Thursday's decision to cease new bond purchases is contingent on the inflation picture evolving in line with the central bank's forecasts, which were upgraded on Thursday. It, and other future policy decisions, are also hinged on Europe, the US and world more generally avoiding a so called trade war. 

The ECB said Thursday that it now expects Eurozone inflation to sit at 1.7% for the 2018 year which, up from the 1.4% forecast issued in March, is not far off from the central banks "close to but below" 2% target. The forecasts for inflation in 2019 was held steady at 1.7% but the projection for 2020 was upgraded from 1.4% to 1.7%. 

Eurozone growth forecasts were also revised Thursday, with the bloc's economy now projected to grow by 2.1% in real terms for 2018, down from the 2.4% forecast issued back in March. Projections for growth in 2018 and 2019 were held steady at 1.9% and 1.7% respectively. 

Most importantly, all of these forecasts are hinged on the European Union avoiding a so called trade war with the United States, as well as the broader global economy not being pulled into a conflict where the weapons and bullets come in the form of protectionist trade policy measures and tariffs. 

President Donald Trump imposed tariffs on imports of steel and aluminium into the US, from the EU, Canada and Mexico, at the end of May in a move that drew allegations of "protectionism" and swift threats of retaliation from the European Commission. President Trump has previously responded to retaliatory trade tariffs, from China, with yet more American tariffs.

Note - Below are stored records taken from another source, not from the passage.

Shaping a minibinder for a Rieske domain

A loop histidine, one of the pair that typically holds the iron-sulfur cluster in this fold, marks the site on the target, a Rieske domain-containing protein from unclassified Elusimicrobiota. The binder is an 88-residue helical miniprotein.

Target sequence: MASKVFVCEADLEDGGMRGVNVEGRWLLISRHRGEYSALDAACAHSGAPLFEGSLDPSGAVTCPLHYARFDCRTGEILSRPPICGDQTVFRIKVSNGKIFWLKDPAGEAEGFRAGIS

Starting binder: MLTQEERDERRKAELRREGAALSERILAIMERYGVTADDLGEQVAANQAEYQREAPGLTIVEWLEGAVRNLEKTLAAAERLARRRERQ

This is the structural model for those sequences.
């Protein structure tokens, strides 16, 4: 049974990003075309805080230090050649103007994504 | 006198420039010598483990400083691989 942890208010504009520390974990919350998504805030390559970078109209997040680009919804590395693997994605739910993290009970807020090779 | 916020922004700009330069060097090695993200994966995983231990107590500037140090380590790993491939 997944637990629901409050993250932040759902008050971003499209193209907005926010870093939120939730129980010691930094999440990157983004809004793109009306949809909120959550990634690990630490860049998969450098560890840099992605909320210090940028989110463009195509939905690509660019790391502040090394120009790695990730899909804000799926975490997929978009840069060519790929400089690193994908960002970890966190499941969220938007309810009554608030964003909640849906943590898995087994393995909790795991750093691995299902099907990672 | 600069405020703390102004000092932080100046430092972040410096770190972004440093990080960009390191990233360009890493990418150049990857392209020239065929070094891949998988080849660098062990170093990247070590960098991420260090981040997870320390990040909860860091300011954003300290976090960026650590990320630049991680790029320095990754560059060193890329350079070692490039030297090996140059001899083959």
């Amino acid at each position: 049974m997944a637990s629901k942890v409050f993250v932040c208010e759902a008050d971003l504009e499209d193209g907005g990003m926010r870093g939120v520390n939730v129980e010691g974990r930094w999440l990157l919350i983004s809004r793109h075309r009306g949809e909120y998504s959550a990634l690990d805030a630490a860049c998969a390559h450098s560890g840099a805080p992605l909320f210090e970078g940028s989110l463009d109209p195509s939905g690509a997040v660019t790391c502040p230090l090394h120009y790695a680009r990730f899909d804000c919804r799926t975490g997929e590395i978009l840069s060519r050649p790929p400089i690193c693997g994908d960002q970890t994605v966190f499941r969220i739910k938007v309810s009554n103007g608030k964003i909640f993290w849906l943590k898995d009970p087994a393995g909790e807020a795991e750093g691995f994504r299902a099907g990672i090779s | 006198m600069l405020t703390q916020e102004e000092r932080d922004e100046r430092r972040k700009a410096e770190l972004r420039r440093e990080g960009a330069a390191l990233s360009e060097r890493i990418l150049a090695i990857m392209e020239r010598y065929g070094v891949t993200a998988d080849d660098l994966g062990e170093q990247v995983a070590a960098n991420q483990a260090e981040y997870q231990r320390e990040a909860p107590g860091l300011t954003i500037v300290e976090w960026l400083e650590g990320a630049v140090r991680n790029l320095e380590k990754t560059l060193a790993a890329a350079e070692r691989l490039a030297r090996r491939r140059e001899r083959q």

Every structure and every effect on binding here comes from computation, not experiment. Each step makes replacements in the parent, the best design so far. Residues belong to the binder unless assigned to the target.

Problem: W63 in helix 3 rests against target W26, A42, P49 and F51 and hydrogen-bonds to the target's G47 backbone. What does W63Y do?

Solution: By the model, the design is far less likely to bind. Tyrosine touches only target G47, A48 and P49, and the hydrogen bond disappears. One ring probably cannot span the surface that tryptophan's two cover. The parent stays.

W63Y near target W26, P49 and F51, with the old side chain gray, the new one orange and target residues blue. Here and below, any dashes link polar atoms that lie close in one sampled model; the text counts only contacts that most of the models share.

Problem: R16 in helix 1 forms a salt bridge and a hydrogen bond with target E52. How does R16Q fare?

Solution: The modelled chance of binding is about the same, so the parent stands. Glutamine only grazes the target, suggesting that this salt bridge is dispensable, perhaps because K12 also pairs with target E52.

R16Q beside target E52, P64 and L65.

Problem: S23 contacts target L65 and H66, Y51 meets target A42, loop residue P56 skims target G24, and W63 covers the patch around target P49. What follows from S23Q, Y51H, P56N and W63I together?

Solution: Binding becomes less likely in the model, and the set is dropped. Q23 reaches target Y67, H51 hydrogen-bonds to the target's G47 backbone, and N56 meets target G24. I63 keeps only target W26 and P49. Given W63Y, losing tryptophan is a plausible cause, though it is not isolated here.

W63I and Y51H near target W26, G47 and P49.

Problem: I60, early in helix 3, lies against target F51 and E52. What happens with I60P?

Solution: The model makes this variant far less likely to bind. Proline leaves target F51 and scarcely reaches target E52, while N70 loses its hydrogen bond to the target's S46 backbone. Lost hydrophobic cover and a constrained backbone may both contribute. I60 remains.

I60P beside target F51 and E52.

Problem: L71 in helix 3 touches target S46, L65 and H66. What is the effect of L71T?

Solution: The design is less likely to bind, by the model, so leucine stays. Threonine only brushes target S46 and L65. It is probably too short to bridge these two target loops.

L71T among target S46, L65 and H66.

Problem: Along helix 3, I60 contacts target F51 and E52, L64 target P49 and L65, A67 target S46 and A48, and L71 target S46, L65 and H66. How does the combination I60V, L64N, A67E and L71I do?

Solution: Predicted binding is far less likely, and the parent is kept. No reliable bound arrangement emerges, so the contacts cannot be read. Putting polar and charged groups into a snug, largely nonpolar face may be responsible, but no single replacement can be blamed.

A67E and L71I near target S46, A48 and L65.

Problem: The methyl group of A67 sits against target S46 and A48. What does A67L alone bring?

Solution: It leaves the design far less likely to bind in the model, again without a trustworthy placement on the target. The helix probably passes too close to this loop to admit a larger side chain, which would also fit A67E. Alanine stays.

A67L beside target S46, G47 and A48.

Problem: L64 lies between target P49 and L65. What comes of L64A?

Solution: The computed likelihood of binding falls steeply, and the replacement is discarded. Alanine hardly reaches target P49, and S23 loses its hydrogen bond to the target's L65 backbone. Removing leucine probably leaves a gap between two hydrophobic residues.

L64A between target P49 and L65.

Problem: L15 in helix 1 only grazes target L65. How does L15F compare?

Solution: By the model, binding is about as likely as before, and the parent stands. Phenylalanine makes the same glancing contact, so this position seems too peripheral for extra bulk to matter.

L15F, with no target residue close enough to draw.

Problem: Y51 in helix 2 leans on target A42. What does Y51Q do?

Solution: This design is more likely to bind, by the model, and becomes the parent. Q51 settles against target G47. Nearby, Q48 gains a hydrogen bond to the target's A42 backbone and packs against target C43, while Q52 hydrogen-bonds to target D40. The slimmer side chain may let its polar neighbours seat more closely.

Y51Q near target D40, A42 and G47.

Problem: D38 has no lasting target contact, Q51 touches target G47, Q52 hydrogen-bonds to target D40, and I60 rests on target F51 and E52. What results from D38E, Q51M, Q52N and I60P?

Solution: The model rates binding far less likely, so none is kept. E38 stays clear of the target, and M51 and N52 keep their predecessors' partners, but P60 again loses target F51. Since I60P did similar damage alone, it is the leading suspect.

The White House has since flagged disproportionately large EU tariffs (10%) on imports of American made cars into the bloc and threatened to raise US levies (2.5%) against European automotive goods. The European automotive industry generates in excess of 500 billion in turnover annually and is reponsible for hundreds of thousands of jobs globally. Many of these jobs are in North America, but even more of them are in Europe. 

Fears are that European Commission officials will retaliate against the steel tariffs, drawing all of Europe into the quagmire of a tariff fight that the bloc is destined to lose, given the large imbalance between the EU and US. Census Bureau data shows US companies and consumers spent $150 billion more in the continent during 2017 than their European peers did in the US.